Gmina Mrocza is an urban-rural gmina (administrative district) in Nakło County, Kuyavian-Pomeranian Voivodeship, in north-central Poland. Its seat is the town of Mrocza, which lies approximately 12 km north of Nakło nad Notecią and 31 km north-west of Bydgoszcz.

The gmina covers an area of 150.71 km2, and as of 2006 its total population is 9,141 (out of which the population of Mrocza amounts to 4,203, and the population of the rural part of the gmina is 4,938).

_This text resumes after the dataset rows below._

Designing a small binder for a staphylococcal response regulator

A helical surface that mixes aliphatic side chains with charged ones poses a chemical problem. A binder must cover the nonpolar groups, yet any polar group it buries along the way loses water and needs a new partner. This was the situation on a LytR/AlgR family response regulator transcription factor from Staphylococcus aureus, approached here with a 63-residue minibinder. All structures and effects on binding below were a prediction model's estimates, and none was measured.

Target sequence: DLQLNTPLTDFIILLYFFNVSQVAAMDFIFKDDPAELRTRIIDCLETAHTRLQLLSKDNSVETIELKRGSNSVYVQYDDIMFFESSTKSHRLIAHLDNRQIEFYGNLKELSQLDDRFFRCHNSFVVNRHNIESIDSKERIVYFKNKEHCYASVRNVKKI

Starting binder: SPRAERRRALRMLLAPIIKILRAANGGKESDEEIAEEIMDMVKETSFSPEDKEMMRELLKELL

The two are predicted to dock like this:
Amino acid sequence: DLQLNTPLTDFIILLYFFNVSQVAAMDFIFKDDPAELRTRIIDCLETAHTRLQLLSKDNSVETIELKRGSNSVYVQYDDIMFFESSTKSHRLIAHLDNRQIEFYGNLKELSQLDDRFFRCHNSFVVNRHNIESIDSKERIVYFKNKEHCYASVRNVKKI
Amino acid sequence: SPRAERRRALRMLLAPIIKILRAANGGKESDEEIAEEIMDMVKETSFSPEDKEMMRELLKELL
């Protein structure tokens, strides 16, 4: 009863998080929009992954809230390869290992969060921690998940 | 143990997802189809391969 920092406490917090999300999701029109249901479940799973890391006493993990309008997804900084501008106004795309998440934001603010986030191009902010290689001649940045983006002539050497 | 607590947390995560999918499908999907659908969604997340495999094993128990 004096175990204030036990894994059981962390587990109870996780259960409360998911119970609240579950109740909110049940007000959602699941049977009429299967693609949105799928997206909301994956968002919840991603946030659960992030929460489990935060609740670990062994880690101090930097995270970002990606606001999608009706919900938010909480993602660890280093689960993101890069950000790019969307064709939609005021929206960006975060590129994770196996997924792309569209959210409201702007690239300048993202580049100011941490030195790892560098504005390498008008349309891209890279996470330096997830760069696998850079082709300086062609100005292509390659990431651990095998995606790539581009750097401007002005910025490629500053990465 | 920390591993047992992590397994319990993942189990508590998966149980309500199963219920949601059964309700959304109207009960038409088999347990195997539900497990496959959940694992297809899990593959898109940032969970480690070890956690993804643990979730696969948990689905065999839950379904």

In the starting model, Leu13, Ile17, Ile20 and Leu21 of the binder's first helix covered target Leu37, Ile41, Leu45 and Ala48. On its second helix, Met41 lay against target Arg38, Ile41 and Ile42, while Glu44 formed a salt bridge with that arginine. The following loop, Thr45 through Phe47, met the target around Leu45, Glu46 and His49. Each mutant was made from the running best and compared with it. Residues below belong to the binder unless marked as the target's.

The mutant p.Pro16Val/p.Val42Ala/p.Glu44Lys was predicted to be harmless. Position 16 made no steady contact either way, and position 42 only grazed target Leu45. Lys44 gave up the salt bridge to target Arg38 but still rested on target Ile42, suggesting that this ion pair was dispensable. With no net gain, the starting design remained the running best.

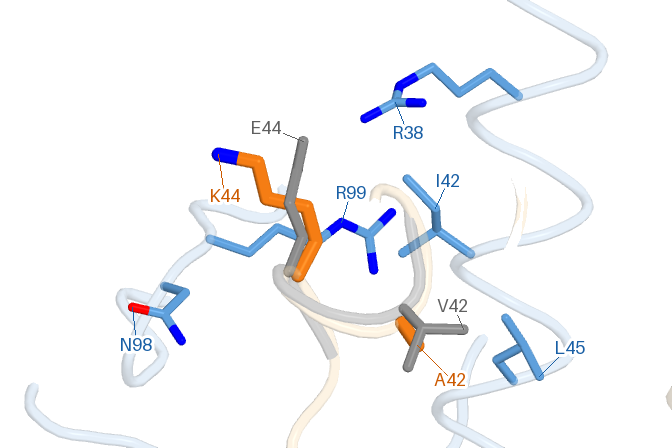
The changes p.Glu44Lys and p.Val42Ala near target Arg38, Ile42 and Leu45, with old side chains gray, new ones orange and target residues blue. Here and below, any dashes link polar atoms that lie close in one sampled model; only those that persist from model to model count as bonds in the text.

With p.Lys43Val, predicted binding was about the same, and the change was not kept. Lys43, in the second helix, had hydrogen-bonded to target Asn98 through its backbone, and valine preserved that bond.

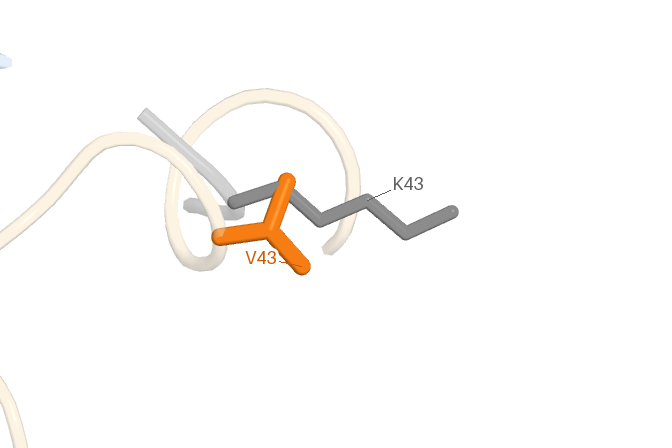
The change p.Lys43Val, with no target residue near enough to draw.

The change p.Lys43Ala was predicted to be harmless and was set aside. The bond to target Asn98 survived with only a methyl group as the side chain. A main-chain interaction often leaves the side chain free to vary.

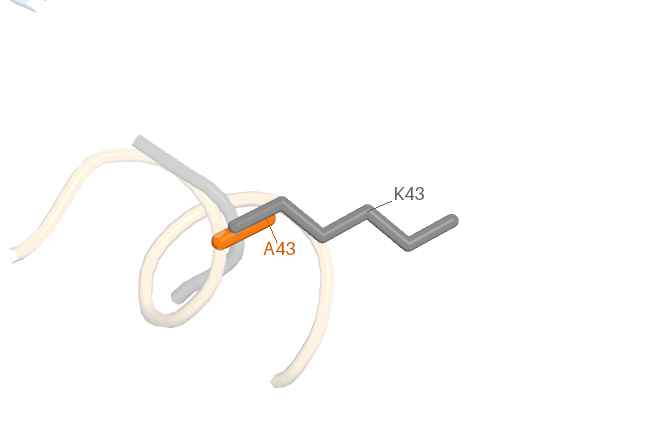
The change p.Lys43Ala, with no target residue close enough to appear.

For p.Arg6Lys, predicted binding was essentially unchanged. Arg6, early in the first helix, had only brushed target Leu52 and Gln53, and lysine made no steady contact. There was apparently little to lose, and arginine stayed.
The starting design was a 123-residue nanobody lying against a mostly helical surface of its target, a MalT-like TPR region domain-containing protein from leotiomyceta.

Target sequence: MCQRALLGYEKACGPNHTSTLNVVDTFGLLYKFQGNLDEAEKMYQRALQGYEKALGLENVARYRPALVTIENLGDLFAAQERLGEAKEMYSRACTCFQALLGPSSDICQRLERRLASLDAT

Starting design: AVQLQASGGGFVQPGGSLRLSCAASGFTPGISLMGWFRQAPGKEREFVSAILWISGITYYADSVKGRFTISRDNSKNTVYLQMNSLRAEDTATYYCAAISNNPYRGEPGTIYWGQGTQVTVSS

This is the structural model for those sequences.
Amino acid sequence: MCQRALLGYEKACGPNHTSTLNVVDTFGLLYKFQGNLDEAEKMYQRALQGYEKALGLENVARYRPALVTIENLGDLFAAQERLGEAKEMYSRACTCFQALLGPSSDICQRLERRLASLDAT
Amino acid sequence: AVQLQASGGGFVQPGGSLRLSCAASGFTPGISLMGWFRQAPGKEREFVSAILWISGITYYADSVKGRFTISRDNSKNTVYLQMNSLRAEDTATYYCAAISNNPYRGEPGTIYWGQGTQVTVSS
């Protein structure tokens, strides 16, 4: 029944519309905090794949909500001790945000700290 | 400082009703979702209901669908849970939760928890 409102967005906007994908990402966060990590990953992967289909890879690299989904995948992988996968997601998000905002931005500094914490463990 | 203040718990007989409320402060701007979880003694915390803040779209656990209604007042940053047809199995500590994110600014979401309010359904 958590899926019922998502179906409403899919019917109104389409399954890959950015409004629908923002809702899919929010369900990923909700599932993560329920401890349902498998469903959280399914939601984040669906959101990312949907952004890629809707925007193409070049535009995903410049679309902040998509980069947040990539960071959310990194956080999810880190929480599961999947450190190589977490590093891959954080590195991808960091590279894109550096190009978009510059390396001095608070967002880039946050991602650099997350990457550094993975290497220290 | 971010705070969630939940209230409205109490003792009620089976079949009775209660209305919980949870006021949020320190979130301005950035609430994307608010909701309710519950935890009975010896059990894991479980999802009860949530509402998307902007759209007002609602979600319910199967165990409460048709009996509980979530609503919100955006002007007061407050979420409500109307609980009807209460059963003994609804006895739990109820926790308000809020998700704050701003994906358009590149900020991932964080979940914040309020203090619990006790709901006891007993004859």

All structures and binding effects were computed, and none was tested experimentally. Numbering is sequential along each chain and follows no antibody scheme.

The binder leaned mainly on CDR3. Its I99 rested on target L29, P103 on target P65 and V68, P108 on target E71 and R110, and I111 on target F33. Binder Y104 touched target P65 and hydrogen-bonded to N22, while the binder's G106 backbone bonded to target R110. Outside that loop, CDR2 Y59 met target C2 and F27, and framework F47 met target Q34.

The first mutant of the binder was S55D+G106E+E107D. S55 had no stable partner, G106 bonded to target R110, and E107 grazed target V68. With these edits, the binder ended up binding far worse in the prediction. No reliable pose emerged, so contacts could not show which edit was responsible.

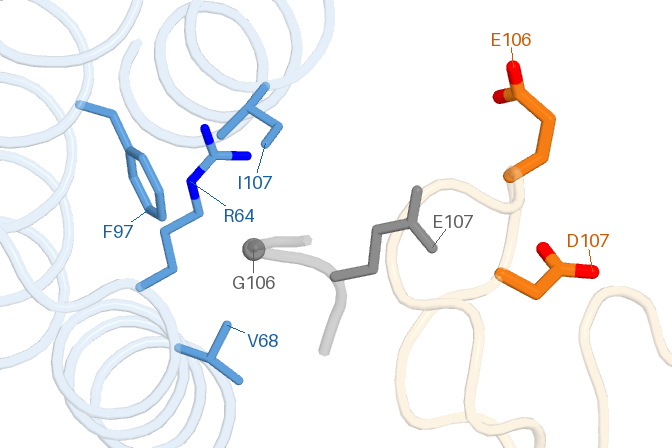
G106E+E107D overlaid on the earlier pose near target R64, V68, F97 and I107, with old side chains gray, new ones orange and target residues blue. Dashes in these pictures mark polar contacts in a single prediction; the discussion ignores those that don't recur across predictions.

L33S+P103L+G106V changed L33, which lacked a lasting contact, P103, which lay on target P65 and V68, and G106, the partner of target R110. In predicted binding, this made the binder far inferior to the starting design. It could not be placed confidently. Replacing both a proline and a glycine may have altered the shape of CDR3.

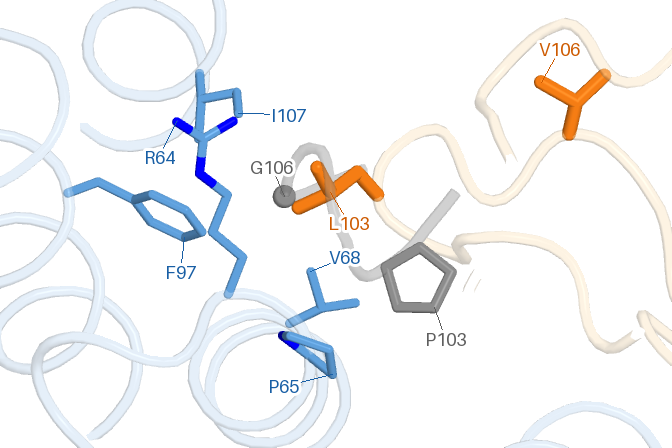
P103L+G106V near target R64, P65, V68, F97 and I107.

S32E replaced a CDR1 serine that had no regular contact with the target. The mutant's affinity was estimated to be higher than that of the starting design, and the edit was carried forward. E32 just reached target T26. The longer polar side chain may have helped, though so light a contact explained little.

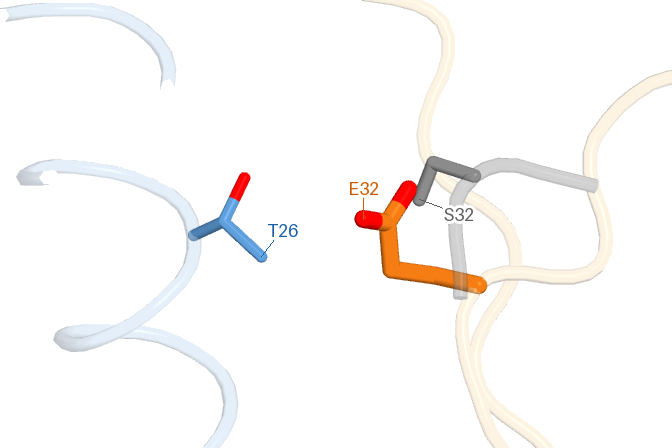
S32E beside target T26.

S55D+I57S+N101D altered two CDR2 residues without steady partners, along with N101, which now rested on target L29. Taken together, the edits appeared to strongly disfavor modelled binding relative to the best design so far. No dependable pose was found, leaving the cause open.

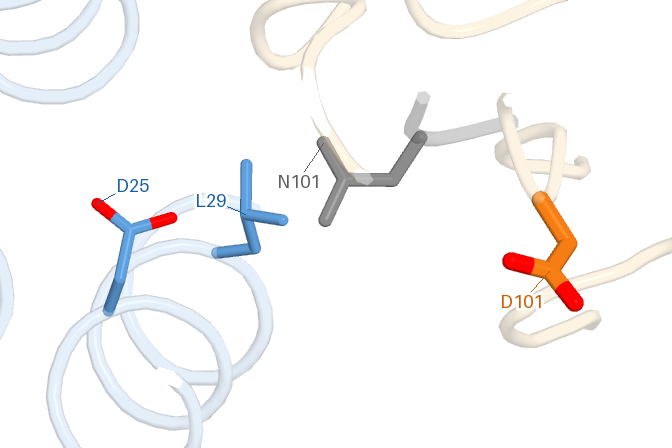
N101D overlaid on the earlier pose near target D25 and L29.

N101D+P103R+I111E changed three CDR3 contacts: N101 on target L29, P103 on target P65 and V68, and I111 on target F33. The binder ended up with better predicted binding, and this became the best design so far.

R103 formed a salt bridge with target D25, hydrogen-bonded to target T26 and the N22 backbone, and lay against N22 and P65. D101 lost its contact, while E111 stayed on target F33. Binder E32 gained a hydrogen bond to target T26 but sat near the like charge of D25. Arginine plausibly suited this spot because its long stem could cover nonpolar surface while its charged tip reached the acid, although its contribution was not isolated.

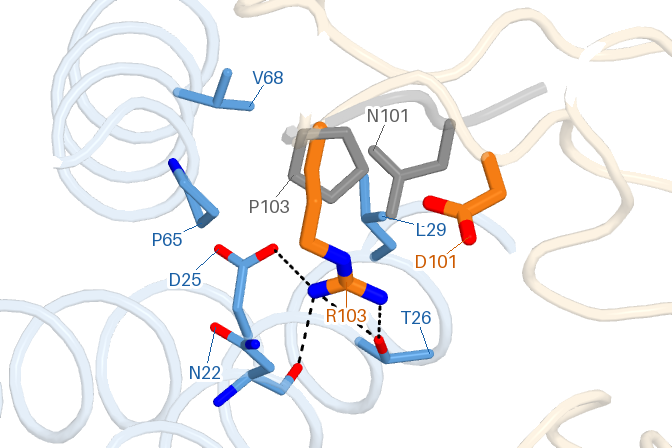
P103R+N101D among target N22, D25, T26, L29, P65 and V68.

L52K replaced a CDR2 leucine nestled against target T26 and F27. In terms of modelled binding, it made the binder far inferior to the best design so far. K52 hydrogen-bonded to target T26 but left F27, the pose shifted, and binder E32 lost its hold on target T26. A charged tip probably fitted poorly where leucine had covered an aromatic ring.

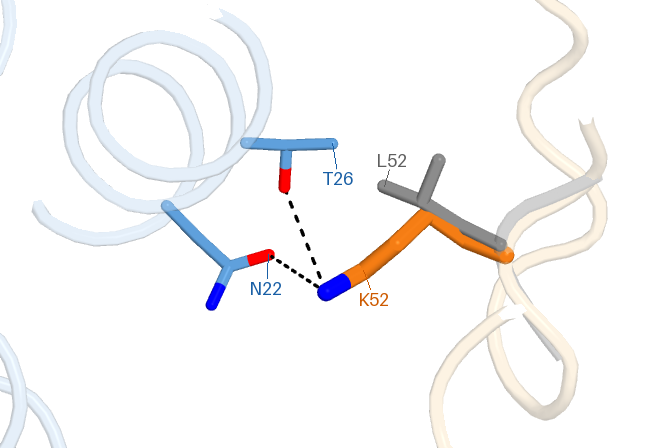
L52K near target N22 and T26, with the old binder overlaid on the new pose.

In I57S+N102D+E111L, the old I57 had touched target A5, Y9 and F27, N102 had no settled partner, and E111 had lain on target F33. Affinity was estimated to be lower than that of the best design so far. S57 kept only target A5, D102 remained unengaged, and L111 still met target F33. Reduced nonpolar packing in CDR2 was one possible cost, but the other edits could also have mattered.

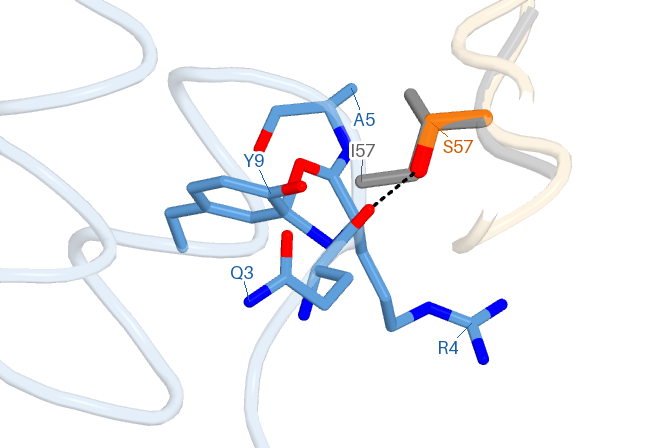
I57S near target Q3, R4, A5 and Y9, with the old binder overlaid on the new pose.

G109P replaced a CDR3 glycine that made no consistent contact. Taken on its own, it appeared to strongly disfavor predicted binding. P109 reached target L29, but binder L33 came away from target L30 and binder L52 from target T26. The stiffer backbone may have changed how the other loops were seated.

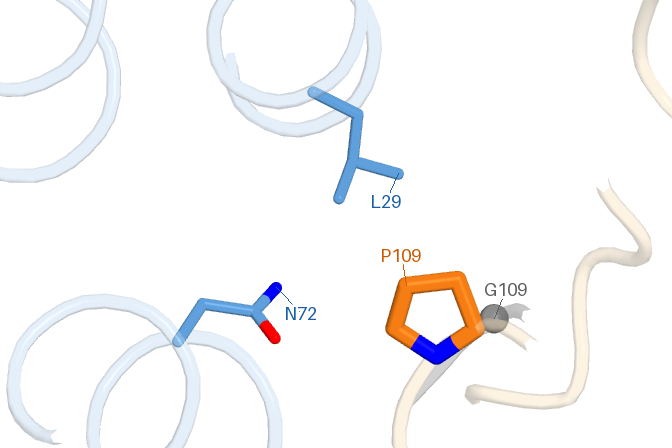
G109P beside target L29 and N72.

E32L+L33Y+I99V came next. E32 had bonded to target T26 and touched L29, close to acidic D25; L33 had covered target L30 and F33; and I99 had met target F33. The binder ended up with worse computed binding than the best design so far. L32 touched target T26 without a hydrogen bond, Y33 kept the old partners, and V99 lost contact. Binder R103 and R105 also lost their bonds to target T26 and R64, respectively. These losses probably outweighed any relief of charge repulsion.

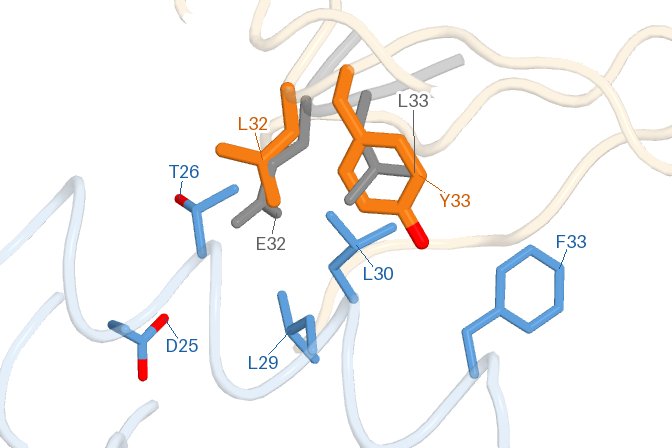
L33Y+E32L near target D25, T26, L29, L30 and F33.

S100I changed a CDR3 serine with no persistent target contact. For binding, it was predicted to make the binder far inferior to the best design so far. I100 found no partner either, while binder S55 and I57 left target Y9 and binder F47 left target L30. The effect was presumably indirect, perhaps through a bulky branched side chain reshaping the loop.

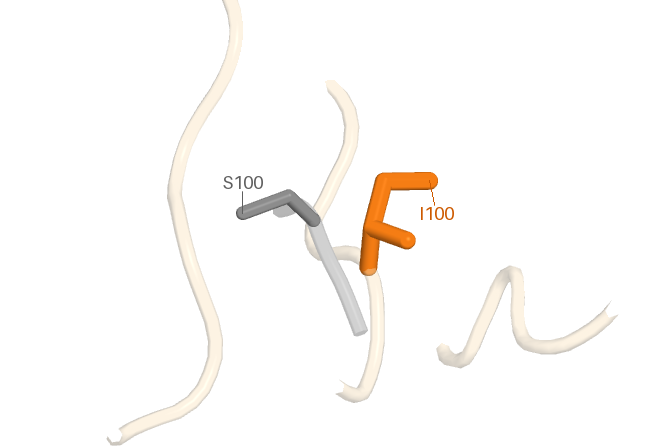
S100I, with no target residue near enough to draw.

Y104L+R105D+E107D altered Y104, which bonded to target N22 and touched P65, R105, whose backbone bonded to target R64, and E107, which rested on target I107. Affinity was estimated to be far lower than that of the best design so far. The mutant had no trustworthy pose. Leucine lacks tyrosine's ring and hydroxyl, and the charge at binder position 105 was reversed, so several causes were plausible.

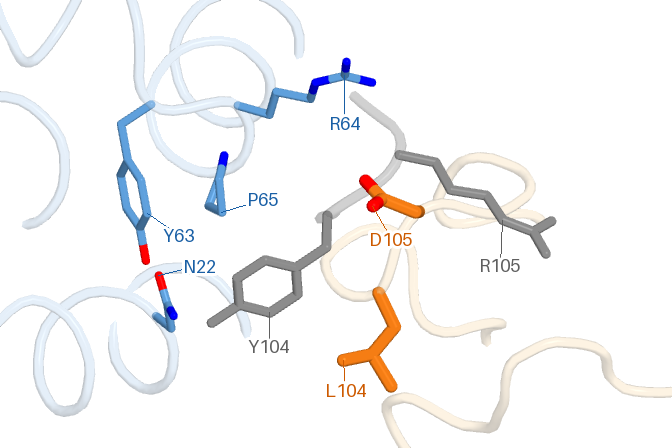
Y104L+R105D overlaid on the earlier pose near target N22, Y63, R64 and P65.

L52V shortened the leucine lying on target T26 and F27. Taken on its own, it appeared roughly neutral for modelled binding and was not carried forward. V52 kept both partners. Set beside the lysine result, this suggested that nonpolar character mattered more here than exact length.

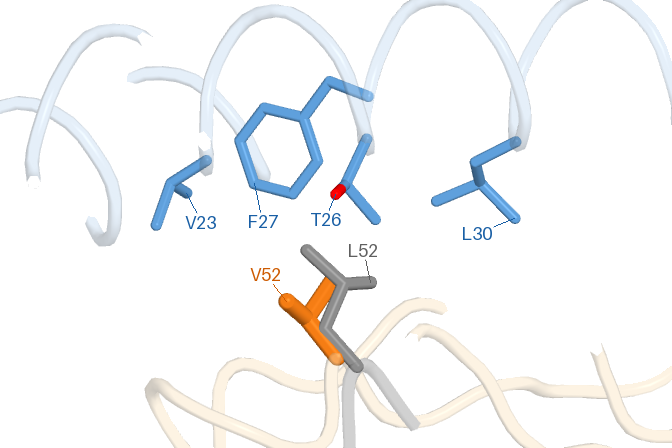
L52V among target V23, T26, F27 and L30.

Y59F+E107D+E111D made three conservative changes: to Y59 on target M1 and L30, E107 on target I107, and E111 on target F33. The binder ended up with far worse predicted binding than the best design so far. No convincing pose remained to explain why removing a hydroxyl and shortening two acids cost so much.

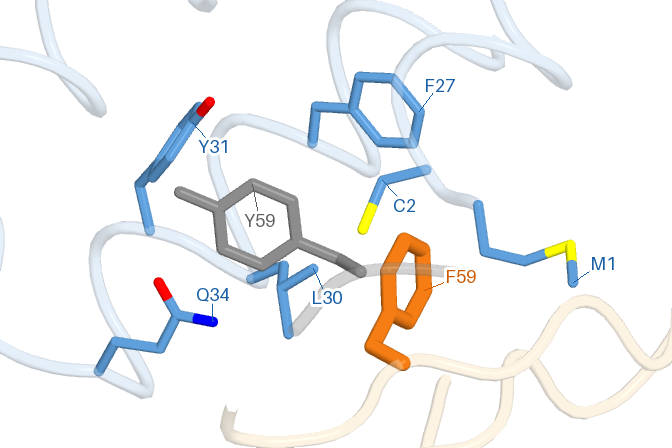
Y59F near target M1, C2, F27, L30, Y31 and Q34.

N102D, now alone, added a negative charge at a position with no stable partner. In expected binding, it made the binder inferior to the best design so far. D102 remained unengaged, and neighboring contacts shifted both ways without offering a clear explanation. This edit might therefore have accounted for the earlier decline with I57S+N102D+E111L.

The gmina contains part of the protected area called Krajna Landscape Park.

==Villages==
Apart from the town of Mrocza, Gmina Mrocza contains the villages and settlements of Białowieża, Chwałka, Dąbrowice, Drążno, Drążonek, Drzewianowo, Izabela, Jadwigowo, Jeziorki Zabartowskie, Kaźmierzewo, Konstantowo, Kosowo, Kozia Góra Krajeńska, Krukówko, Matyldzin, Modrakowo, Orle, Orlinek, Orzelski Młyn, Ostrowo, Podgórz, Rajgród, Rościmin, Samsieczynek, Słupówko, Wiele, Witosław, Wyrza and Zdrogowo.

==Neighbouring gminas==
Gmina Mrocza is bordered by the gminas of Łobżenica, Nakło nad Notecią, Sadki, Sicienko, Sośno and Więcbork.